Des professionnels généreux
Dans l’un des constats les plus troublants du rapport d’audit, on lit que 11 professionnels de la santé ont délivré des licences à près de 40% des vétérans qui ont réclamé le remboursement du cannabis médical, soit plus de 6 000. Ces professionnels de la santé ont approuvé à eux seuls près de 1 300 de ces demandes et trois autres ont délivré entre 700 et 830 licences. Plus précisément, l’équipe de vérification a constaté qu’un petit nombre de médecins autorisaient un très grand nombre d’anciens combattants à utiliser [au cannabis à des fins médicales]ce qui soulève des questions sur la rigueur de la surveillance en cours, selon le rapport. Comme lignes directrices pour l’autorisation […] sont limités, il existe un risque que certains professionnels de la santé prescrivent excessivement ce traitement au cannabis.

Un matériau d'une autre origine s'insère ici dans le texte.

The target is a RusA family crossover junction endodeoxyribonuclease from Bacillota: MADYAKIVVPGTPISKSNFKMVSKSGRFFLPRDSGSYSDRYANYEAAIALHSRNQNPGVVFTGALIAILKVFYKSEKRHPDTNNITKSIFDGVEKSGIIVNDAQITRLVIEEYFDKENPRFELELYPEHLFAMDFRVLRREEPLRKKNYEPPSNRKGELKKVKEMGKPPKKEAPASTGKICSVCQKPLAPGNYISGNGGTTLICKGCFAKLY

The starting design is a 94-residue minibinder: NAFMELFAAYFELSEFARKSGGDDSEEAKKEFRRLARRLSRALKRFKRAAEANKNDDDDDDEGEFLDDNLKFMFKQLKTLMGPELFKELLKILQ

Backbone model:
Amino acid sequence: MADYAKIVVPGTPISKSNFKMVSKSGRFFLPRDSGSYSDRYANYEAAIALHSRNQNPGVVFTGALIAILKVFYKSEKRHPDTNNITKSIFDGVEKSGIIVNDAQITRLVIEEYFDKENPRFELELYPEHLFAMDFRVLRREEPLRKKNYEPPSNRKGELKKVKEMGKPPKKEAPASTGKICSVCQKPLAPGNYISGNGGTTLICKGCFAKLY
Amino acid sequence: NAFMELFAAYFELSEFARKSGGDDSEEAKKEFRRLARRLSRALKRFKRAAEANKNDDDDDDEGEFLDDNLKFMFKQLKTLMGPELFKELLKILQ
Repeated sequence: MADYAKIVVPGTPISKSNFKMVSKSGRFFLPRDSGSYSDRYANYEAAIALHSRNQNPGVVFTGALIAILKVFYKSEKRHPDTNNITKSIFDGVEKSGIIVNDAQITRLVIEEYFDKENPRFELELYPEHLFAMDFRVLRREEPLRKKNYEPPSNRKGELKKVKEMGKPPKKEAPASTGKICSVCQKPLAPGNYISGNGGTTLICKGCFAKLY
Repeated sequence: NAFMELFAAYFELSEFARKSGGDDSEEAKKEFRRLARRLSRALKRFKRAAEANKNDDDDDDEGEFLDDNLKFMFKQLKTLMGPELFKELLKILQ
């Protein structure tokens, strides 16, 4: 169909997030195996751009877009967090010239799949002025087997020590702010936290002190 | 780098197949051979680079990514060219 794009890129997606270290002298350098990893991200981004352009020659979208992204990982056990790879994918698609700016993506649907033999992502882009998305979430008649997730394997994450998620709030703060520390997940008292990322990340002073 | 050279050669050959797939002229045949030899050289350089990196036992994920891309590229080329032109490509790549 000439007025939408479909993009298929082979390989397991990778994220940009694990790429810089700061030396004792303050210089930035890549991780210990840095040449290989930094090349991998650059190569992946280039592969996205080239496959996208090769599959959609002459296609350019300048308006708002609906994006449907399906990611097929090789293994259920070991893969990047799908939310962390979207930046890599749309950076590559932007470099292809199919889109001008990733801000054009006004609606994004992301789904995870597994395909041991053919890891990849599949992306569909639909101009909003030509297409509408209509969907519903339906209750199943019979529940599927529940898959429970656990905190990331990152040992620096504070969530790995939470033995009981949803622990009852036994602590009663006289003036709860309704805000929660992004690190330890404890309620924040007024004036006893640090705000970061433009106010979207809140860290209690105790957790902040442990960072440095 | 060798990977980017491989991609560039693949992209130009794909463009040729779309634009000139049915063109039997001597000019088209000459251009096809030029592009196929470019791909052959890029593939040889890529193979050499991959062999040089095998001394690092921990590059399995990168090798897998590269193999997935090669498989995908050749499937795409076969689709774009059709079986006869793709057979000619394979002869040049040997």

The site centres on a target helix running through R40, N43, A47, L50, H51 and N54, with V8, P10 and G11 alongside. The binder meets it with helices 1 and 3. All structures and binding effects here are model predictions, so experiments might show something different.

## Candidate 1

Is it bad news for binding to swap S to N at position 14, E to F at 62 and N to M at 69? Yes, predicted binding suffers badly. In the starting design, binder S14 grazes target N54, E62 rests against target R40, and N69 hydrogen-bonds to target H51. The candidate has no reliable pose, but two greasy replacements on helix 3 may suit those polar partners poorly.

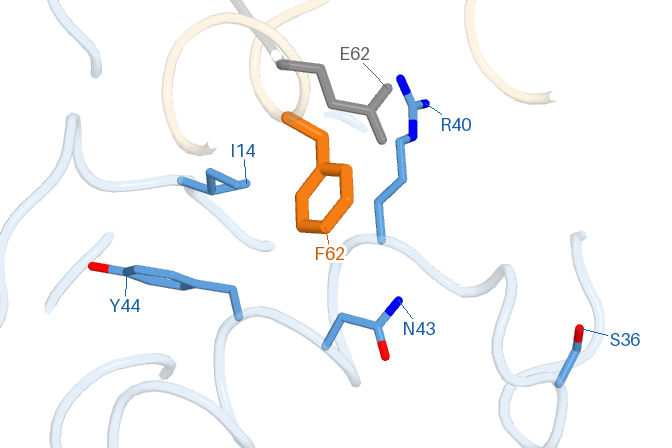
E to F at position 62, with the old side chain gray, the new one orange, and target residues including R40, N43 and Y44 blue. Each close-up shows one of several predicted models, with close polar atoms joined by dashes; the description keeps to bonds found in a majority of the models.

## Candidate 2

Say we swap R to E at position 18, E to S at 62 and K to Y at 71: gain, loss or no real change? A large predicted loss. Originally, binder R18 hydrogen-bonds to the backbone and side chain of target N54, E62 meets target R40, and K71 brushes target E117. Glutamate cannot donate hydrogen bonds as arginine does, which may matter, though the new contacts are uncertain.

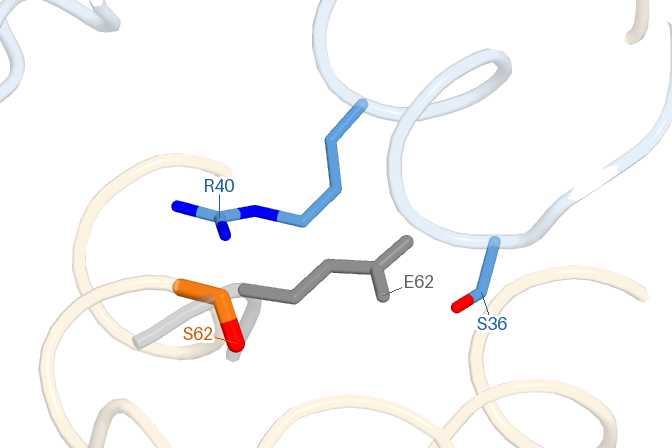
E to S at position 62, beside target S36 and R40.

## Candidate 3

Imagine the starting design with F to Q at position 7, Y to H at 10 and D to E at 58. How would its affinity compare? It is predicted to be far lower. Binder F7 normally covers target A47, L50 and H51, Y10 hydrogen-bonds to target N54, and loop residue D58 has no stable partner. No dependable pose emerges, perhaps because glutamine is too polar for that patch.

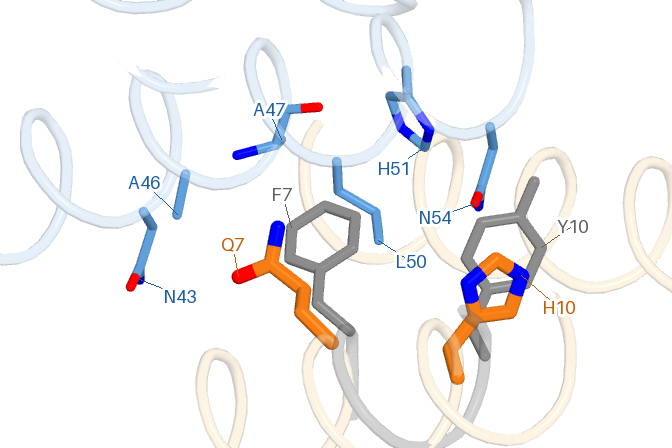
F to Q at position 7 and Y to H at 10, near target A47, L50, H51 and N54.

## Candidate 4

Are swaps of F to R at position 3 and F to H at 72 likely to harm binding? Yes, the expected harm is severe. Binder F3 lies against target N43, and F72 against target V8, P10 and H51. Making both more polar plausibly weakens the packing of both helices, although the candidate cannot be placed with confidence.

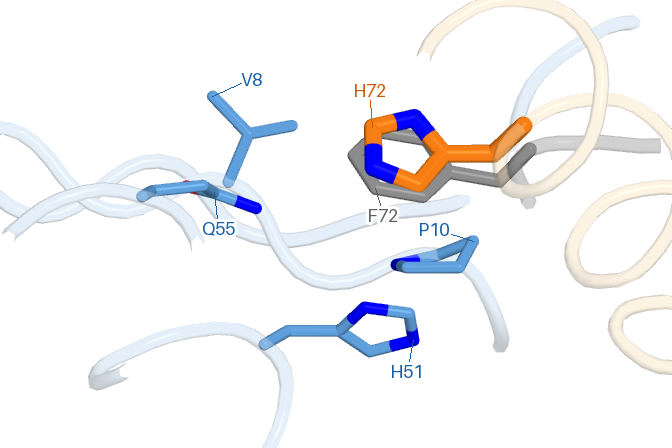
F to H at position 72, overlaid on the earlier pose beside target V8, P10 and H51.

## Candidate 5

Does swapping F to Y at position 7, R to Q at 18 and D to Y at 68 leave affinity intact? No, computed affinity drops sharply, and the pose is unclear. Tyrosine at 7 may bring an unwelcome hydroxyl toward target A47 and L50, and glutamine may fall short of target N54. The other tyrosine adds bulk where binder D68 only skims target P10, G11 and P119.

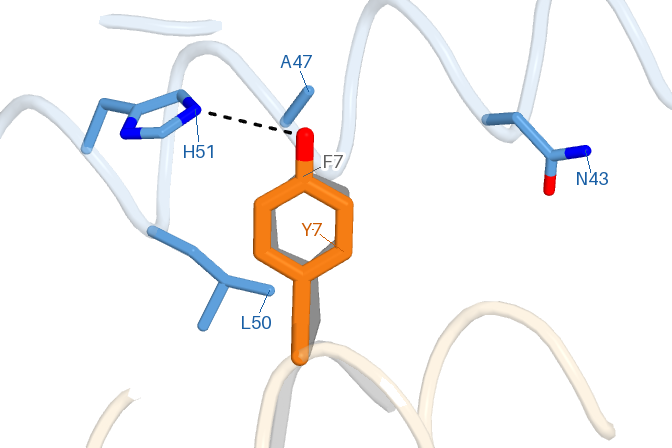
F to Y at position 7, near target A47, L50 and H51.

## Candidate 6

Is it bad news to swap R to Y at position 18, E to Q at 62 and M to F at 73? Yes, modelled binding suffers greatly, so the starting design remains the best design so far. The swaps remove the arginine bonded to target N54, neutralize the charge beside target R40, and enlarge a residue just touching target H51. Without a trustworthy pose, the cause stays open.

Une poignée de fonctionnaires
Malgré ces drapeaux rouges, ainsi que le risque pour les anciens combattants et les contribuables, les auteurs du rapport notent que la grande majorité des demandes sont approuvées, le ministère se concentrant sur l’accessibilité du programme plutôt que sur la surveillance et le contrôle. Nous notons que 45 anciens combattants dont l’état de santé était répertorié comme un trouble lié à la toxicomanie ont reçu une indemnisation. De plus, 46 anciens combattants ont été remboursés pour de grandes quantités de cannabis (7 à 10 grammes par jour), tout en recevant également le remboursement de médicaments appartenant à chacune des quatre classes de médicaments à haut risque : antidépresseurs, antipsychotiques, benzodiazépines et opioïdes. Les auteurs du rapport rappellent que ce programme est géré par une petite équipe de 3,5 employés [équivalents temps plein]avec le soutien de l’équipe des professionnels de la santé du Ministère. En réponse à ce rapport d’audit, les responsables d’Anciens Combattants Canada disent envisager divers changements aux critères d’admissibilité au remboursement, ainsi que des limites sur le montant quotidien pouvant être approuvé et les types de produits. Le ministère envisage également un nouveau formulaire d’autorisation plus détaillé et des garanties supplémentaires requises pour ceux qui demandent plus de trois grammes par jour. On ne sait pas quand ces changements pourraient avoir lieu.